What you need to do: Copy out all lines in the data below containing the string "kept".

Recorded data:
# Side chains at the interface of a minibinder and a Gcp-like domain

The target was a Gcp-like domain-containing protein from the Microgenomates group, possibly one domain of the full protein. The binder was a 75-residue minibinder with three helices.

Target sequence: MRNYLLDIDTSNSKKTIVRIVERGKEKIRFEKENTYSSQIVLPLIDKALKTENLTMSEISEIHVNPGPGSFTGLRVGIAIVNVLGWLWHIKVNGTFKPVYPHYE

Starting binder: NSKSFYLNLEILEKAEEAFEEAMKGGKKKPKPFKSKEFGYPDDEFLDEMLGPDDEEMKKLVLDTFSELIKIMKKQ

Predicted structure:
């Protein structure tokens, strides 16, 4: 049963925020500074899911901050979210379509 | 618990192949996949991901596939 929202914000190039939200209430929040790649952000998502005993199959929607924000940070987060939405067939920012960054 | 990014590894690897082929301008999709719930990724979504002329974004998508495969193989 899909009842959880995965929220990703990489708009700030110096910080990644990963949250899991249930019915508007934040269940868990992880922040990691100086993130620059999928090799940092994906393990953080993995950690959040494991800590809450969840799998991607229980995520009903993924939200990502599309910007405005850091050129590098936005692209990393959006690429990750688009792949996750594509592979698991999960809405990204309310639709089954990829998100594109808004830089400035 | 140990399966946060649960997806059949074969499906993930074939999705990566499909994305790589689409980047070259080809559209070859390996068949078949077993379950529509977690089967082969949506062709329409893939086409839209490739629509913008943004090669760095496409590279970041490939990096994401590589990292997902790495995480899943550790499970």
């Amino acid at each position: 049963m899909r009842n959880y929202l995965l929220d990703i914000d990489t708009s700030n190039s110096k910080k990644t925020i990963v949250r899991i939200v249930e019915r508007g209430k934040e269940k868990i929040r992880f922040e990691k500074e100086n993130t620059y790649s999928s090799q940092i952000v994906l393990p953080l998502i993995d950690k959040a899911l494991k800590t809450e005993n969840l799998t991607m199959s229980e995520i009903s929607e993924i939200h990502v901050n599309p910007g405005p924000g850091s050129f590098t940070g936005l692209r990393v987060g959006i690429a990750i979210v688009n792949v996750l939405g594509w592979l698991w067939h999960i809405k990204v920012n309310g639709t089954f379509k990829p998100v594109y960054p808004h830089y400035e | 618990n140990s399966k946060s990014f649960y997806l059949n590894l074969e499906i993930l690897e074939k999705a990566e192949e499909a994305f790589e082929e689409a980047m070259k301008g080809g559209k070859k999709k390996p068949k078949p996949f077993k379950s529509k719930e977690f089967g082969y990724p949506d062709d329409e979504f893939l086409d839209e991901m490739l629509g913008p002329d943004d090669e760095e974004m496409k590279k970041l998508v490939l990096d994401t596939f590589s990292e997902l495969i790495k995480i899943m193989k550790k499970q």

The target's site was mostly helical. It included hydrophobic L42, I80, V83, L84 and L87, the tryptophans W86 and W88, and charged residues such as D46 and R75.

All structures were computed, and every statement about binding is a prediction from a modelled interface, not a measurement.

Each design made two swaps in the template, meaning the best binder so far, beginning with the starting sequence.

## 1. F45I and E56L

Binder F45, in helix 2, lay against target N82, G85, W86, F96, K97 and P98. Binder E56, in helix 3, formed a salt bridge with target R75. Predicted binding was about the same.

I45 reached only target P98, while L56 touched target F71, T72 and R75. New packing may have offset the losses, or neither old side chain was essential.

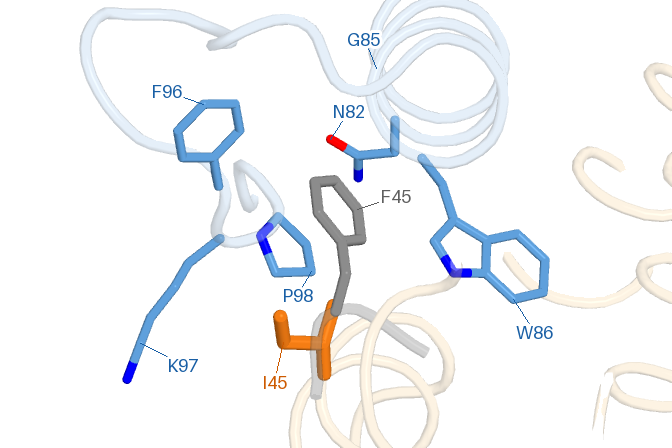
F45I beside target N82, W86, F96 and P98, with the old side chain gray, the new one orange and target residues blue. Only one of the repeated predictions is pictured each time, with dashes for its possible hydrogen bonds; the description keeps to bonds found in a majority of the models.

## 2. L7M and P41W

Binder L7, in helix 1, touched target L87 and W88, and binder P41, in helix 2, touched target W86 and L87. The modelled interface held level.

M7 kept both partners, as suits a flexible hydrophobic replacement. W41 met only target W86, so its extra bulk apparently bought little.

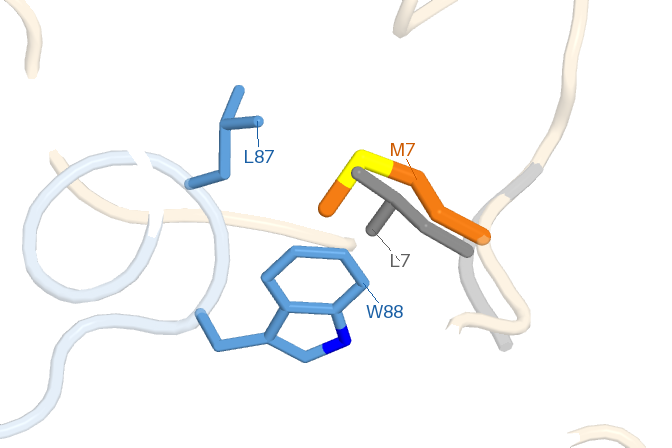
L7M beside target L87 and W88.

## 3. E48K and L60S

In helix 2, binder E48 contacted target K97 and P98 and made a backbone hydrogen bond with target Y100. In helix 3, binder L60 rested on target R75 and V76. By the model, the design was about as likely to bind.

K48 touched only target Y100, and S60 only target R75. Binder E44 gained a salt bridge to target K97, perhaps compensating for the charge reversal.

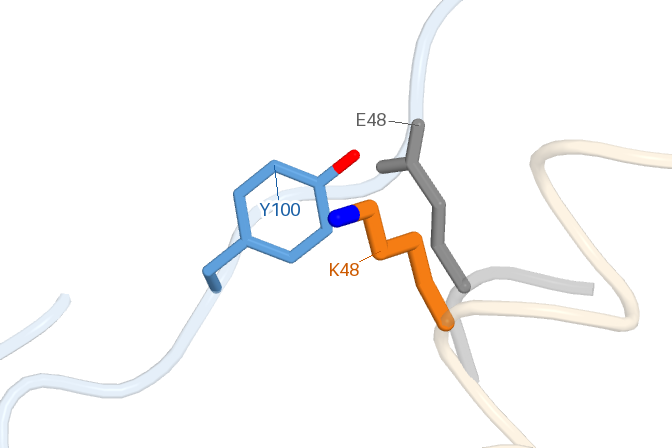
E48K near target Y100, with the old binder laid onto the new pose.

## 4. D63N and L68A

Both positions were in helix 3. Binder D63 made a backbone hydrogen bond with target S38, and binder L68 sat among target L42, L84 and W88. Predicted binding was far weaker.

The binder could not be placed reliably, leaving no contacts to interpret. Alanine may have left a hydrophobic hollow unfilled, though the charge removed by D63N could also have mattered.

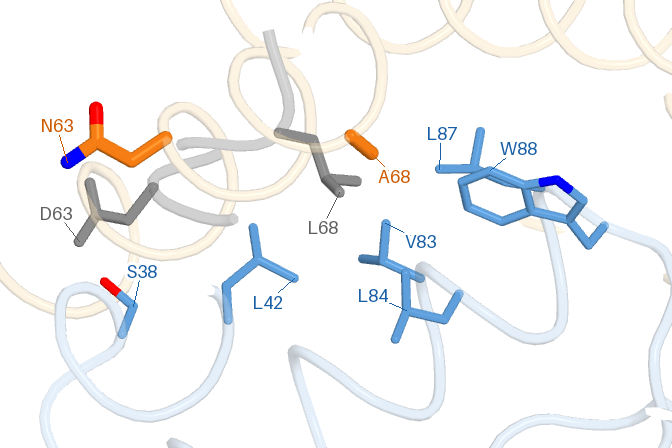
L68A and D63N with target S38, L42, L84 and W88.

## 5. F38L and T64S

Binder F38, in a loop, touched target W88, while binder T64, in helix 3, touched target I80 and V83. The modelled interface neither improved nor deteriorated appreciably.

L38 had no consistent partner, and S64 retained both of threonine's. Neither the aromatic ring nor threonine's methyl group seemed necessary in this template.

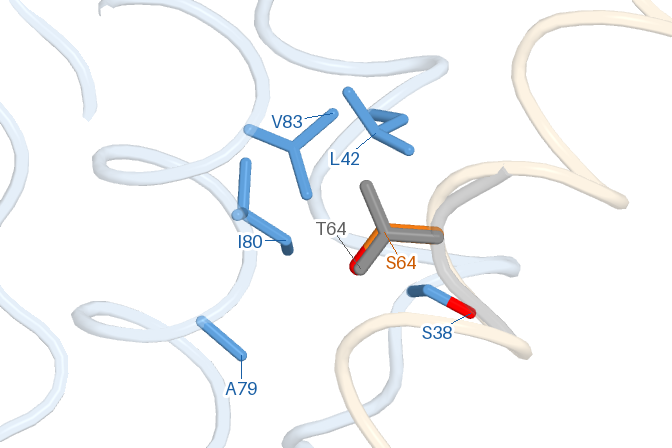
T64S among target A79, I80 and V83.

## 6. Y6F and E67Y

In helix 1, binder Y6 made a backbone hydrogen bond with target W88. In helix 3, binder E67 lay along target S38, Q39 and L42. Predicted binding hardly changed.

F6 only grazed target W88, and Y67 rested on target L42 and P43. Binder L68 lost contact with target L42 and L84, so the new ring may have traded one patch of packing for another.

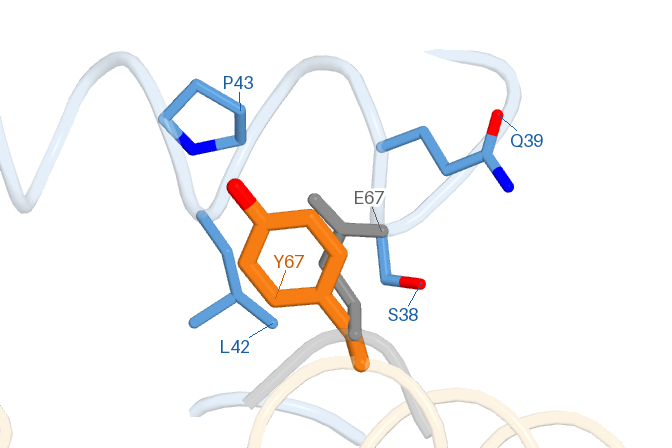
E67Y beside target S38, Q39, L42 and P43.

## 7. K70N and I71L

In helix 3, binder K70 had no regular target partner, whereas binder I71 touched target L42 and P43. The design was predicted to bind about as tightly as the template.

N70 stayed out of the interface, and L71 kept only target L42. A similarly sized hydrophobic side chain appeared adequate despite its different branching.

Exercise solution:
M7 kept both partners, as suits a flexible hydrophobic replacement. W41 met only target W86, so its extra bulk apparently bought little.
N70 stayed out of the interface, and L71 kept only target L42. A similarly sized hydrophobic side chain appeared adequate despite its different branching.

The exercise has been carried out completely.